- WHAT THE TASK REQUIRES
Your task is to copy each line of the records that includes the string "with".

[Stored data entries]
▬▬▬▬▬▬▬▬▬▬

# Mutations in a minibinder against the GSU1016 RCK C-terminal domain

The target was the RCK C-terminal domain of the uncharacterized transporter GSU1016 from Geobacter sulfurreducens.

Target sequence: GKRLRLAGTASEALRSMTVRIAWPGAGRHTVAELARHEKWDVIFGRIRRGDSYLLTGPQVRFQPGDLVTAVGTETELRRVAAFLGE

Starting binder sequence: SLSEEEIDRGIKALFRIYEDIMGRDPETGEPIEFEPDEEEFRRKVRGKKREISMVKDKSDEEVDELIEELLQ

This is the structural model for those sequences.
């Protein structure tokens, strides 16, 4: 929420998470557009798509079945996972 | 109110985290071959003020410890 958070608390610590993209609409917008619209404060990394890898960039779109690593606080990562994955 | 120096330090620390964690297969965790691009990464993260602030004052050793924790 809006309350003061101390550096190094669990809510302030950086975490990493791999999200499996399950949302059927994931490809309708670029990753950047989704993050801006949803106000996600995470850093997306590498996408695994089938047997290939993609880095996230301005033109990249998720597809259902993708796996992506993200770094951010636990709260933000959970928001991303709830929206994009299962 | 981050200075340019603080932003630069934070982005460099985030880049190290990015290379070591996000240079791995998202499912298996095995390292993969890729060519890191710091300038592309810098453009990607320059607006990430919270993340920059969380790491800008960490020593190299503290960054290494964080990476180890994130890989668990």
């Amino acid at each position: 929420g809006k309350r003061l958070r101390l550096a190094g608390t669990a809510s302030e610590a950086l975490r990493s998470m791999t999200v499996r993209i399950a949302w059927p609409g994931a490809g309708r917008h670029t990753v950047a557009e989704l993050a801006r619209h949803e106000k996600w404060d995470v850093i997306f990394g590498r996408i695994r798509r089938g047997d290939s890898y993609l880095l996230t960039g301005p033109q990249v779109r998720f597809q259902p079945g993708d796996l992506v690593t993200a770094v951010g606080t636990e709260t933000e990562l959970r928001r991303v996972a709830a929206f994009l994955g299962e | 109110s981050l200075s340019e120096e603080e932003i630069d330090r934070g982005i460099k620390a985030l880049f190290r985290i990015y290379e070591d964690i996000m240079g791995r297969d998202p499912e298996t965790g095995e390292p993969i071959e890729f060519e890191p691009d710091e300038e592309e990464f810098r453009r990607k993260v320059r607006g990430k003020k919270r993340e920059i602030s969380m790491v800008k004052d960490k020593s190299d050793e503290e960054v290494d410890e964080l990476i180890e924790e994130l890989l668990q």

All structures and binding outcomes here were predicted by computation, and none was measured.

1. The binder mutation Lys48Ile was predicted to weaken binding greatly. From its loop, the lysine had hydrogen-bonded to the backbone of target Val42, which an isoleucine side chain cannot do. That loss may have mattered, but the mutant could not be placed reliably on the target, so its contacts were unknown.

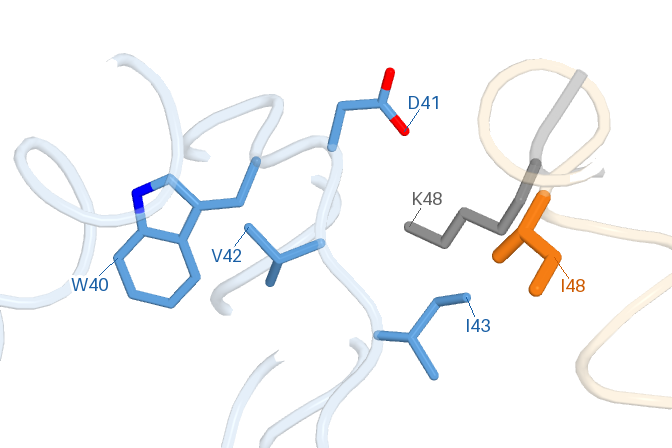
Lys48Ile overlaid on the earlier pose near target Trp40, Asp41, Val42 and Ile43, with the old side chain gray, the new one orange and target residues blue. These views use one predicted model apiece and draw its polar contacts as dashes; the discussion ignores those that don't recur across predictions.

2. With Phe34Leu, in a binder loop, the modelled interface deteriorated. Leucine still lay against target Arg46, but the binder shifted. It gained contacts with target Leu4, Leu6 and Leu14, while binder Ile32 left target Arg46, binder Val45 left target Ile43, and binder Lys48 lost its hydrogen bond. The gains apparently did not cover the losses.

▬▬▬▬▬▬▬▬▬▬

- EXERCISE RESPONSE
Lys48Ile overlaid on the earlier pose near target Trp40, Asp41, Val42 and Ile43, with the old side chain gray, the new one orange and target residues blue. These views use one predicted model apiece and draw its polar contacts as dashes; the discussion ignores those that don't recur across predictions.
2. With Phe34Leu, in a binder loop, the modelled interface deteriorated. Leucine still lay against target Arg46, but the binder shifted. It gained contacts with target Leu4, Leu6 and Leu14, while binder Ile32 left target Arg46, binder Val45 left target Ile43, and binder Lys48 lost its hydrogen bond. The gains apparently did not cover the losses.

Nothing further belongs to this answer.